Atlanta Police Deputy Chief Charles Hampton Jr. declined to discuss any details of the investigation or a possible motive, saying, “Why he did what he did, all of that is still under investigation.”
Patterson had an appointment at a Northside Medical building and opened fire shortly after arriving in an attack that lasted about two minutes, law enforcement officials said at a news conference Wednesday night. Patterson then went to a Shell gas station and took a pickup truck that had been left running and unattended, authorities said.
A 39-year-old woman was pronounced dead at the scene of the shooting, Atlanta Police Chief Darin Schierbaum said.
The Fulton County medical examiner’s office identified her as Amy St. Pierre. St. Pierre worked with the Centers for Disease Control and Prevention, the agency confirmed.
The CDC “is deeply saddened by the unexpected loss of a colleague killed today in the Midtown Atlanta shooting,” spokesperson Benjamin Haynes said in a statement. “Our hearts are with her family, friends, and colleagues as they remember her and grieve this tragic loss.”
The four wounded women — aged 25, 39, 56 and 71 — remained in critical but stable condition Wednesday night, according to Hampton, the deputy chief. Their names were not immediately released.

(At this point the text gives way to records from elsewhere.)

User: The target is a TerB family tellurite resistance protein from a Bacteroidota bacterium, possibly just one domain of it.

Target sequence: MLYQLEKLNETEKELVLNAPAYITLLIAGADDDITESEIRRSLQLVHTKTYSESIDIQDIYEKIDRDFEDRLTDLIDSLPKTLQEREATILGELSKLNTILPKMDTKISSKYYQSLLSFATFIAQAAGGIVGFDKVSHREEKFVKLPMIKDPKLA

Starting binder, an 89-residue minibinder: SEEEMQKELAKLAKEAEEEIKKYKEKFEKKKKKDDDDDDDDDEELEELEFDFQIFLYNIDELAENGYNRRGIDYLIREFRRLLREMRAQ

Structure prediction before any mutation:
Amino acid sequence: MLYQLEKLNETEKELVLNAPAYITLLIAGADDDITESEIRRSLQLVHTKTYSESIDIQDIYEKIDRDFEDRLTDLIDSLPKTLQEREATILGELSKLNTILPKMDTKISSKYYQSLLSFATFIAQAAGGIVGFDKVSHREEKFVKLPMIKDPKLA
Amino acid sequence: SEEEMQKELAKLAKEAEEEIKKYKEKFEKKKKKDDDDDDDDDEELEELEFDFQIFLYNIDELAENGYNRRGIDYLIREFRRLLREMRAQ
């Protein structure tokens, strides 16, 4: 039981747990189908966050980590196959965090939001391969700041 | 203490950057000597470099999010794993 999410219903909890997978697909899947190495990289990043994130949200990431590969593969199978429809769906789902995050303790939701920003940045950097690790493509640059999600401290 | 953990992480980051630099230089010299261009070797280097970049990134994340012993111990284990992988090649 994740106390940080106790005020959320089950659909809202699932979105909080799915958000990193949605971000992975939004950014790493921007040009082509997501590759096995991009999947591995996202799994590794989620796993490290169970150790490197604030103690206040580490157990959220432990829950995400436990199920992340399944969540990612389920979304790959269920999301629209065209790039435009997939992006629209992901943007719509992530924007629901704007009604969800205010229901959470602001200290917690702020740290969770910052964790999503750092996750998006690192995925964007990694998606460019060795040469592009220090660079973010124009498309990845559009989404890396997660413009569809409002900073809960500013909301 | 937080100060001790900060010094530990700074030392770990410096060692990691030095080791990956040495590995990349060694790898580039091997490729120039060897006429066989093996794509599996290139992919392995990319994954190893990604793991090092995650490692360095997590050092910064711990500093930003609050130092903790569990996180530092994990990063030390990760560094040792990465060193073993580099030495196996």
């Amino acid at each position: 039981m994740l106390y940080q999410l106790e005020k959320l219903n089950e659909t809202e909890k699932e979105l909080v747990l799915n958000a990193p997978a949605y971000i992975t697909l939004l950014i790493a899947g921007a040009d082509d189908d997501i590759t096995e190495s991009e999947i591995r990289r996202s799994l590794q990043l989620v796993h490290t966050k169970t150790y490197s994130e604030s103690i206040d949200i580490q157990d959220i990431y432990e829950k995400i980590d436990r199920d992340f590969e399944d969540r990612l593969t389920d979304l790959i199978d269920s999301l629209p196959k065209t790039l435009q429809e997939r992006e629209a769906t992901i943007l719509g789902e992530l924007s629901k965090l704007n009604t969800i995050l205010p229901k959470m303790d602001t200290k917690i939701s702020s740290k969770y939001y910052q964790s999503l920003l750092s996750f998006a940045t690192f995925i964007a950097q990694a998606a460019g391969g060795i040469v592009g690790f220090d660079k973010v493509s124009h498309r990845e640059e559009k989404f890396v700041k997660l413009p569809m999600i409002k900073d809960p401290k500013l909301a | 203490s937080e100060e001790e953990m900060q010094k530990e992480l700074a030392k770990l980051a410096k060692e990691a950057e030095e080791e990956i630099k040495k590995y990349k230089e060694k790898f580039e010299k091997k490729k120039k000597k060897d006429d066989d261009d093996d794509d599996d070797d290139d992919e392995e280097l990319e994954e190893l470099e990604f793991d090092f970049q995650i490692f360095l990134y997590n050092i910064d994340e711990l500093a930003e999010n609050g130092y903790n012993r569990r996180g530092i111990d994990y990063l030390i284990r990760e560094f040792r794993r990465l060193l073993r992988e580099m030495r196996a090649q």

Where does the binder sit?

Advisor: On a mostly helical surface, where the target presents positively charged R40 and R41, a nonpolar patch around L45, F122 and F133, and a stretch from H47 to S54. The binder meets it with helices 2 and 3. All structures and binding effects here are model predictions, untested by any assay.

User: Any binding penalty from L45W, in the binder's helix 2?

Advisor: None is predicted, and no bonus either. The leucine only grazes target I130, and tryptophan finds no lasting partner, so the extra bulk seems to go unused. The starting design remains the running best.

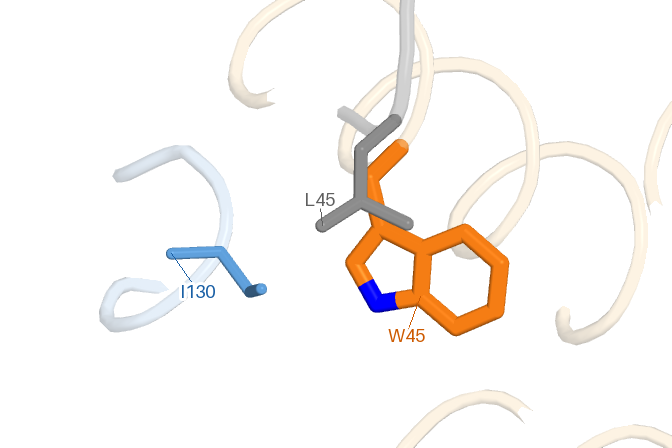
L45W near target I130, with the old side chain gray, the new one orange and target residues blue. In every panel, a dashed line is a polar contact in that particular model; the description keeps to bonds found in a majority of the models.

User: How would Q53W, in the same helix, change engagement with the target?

The shooting comes as cities around the U.S. have been wracked by gun violence and mass shootings in 2023.
In an impassioned speech on the Senate floor Wednesday, Georgia Sen. Raphael Warnock said that his two young children were on lockdown in Atlanta after the shooting.
"I feel it in my bones because my own two children were on lockdown this afternoon. I have two small children and their schools are on lockdown responding to this tragedy. They're there, I'm here, hoping and praying they're safe," Warnock, a Democrat, said, adding: "But the truth is none of us are safe."
"The unspoken assumption is that this won’t happen to me, this won’t happen to someone I love," he said. "But with a mass shooting a day, the chances are great."
"As a pastor, I'm praying for those who are affected by this tragedy," Warnock added. "But I hasten to say that thoughts and prayers are not enough ... in fact, it is a contradiction to say that you are thinking and praying and then do nothing, it is to make a mockery of prayer. It is to trivialize faith. We pray not only with our lips, we pray with our legs. We pray by taking action."
"If we refuse to act while our children are dying, and in a moment when no one is safe, then shame on us," Warnock said. "Shame on us if we allow this to happen and we do absolutely nothing."
“There have been so many mass shootings ... that, tragically, we act as if this is routine,” Warnock said. “We behave as if this is normal. It is not normal.”
“I shudder to say it, but the truth is, in a real sense, it’s only a matter of time that this kind of tragedy comes knocking on your door," he added.
Fellow Georgia Democratic Sen. Jon Ossoff echoed Warnock's sentiments in a statement: “The level of gun violence in America today is unconscionable and unacceptable, and policymakers at all levels have a responsibility to ensure public safety and implement long-overdue reforms.”